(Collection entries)
┄┄┄┄┄┄┄┄┄┄┄┄┄┄┄┄┄┄┄┄

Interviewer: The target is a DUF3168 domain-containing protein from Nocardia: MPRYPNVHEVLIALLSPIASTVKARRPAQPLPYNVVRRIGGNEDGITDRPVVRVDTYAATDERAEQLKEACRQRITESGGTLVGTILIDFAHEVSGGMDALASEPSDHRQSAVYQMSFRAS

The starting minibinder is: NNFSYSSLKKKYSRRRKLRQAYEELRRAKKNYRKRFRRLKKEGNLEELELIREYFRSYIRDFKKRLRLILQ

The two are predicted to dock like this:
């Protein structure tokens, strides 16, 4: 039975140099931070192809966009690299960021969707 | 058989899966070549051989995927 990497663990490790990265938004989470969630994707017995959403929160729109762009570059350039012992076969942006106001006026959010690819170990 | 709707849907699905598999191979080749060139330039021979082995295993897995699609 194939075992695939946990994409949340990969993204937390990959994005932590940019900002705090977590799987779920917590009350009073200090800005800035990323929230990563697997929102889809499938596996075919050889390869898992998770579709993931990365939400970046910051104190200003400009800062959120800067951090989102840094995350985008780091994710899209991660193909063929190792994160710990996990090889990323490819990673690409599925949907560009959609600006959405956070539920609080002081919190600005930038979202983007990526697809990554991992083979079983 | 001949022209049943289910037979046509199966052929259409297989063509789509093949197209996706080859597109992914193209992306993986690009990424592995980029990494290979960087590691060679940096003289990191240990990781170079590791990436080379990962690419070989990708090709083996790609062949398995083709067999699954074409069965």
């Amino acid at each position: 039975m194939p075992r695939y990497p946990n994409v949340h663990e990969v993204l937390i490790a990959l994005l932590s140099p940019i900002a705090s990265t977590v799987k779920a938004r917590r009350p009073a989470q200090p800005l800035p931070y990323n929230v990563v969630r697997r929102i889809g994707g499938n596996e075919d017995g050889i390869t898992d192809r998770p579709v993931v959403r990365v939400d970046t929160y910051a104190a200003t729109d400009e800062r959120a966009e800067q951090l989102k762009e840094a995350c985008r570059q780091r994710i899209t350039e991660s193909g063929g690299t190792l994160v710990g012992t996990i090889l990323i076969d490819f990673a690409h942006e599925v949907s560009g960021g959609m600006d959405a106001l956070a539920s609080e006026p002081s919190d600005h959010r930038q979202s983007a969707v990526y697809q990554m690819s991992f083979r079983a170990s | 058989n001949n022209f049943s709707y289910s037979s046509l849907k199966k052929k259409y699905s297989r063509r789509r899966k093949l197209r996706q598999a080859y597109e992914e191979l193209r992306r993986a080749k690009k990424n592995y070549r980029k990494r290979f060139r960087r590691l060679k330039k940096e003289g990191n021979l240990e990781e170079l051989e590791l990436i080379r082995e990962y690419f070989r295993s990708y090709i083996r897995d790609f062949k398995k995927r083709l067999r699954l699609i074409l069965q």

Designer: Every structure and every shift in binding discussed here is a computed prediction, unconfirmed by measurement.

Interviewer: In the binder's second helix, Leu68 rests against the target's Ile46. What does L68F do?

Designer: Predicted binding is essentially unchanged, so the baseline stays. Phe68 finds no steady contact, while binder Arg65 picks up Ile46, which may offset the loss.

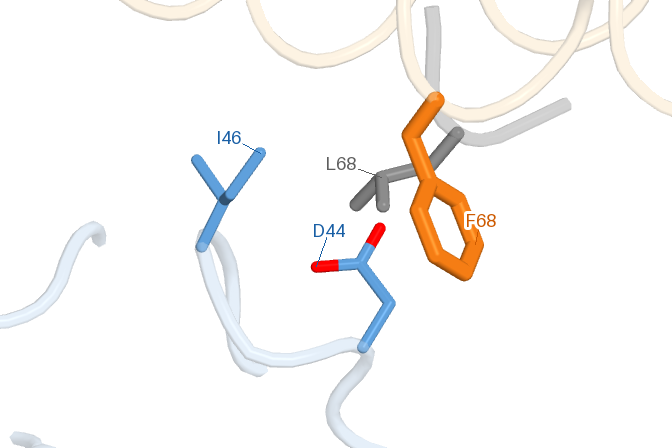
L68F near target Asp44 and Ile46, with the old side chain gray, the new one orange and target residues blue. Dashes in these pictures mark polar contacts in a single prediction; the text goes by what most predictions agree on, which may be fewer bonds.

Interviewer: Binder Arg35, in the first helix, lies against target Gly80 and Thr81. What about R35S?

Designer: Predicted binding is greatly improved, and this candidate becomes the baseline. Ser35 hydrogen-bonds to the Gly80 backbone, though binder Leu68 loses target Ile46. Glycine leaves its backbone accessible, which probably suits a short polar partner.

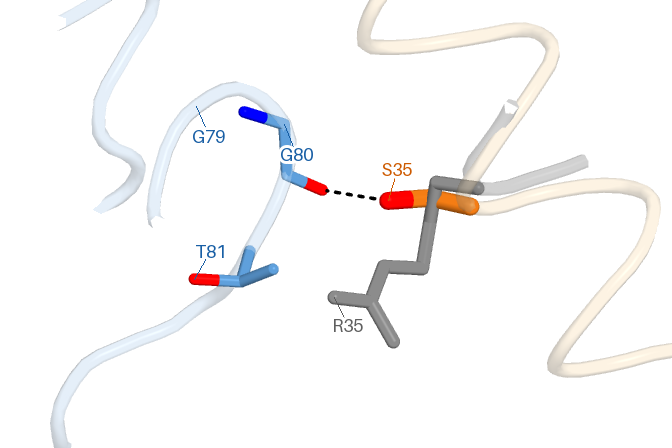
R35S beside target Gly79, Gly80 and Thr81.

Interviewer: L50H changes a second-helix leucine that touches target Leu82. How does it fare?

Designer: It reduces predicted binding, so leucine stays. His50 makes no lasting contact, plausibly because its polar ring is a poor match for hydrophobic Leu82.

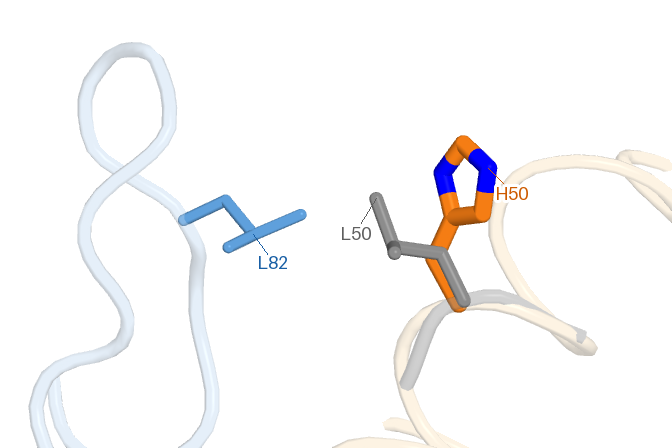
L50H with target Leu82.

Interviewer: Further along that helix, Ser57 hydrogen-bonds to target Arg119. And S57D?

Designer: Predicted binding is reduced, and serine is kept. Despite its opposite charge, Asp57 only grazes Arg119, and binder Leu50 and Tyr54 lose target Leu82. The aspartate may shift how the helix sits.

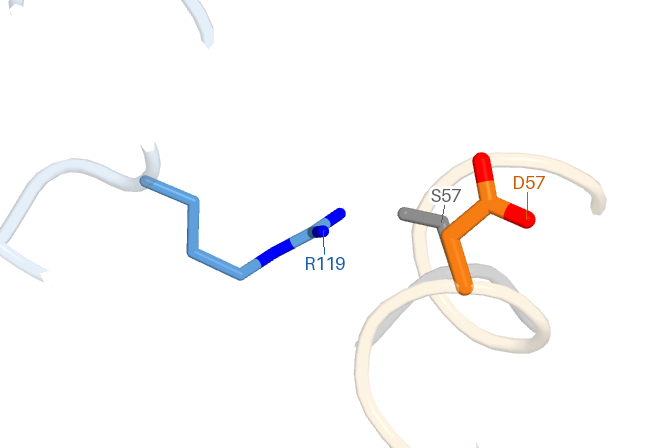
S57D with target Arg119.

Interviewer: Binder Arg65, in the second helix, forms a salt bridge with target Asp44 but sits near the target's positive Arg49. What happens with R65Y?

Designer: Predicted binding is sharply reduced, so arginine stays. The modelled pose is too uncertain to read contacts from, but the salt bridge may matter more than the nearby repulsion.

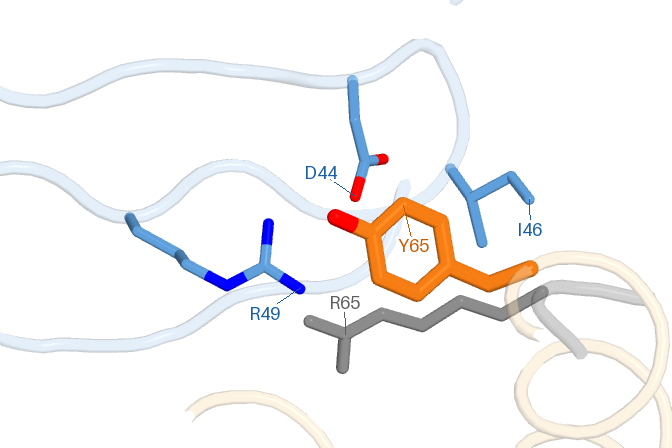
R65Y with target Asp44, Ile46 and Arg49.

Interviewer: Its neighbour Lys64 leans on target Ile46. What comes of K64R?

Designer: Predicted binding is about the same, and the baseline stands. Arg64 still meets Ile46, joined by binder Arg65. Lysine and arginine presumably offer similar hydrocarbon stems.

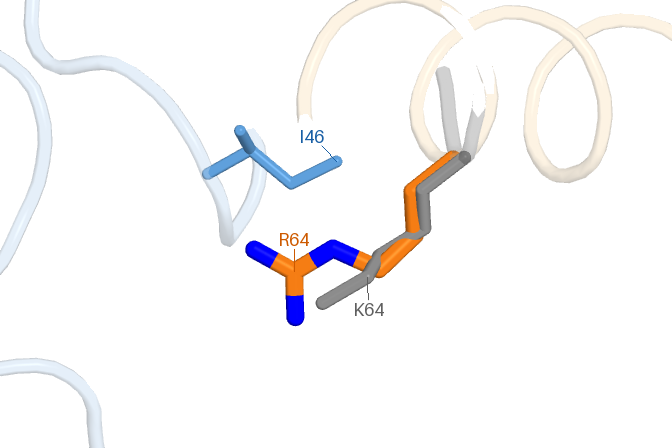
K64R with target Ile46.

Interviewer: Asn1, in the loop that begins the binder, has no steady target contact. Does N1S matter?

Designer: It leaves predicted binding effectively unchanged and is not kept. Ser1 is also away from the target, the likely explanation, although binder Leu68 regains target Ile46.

┄┄┄┄┄┄┄┄┄┄┄┄┄┄┄┄┄┄┄┄

### What you will do
Leave the pictures aside and transcribe only the lines from the one holding "Designer: Predicted binding is sharply" through the final line of the records above.

### Finished task
Designer: Predicted binding is sharply reduced, so arginine stays. The modelled pose is too uncertain to read contacts from, but the salt bridge may matter more than the nearby repulsion.

R65Y with target Asp44, Ile46 and Arg49.

Interviewer: Its neighbour Lys64 leans on target Ile46. What comes of K64R?

Designer: Predicted binding is about the same, and the baseline stands. Arg64 still meets Ile46, joined by binder Arg65. Lysine and arginine presumably offer similar hydrocarbon stems.

K64R with target Ile46.

Interviewer: Asn1, in the loop that begins the binder, has no steady target contact. Does N1S matter?

Designer: It leaves predicted binding effectively unchanged and is not kept. Ser1 is also away from the target, the likely explanation, although binder Leu68 regains target Ile46.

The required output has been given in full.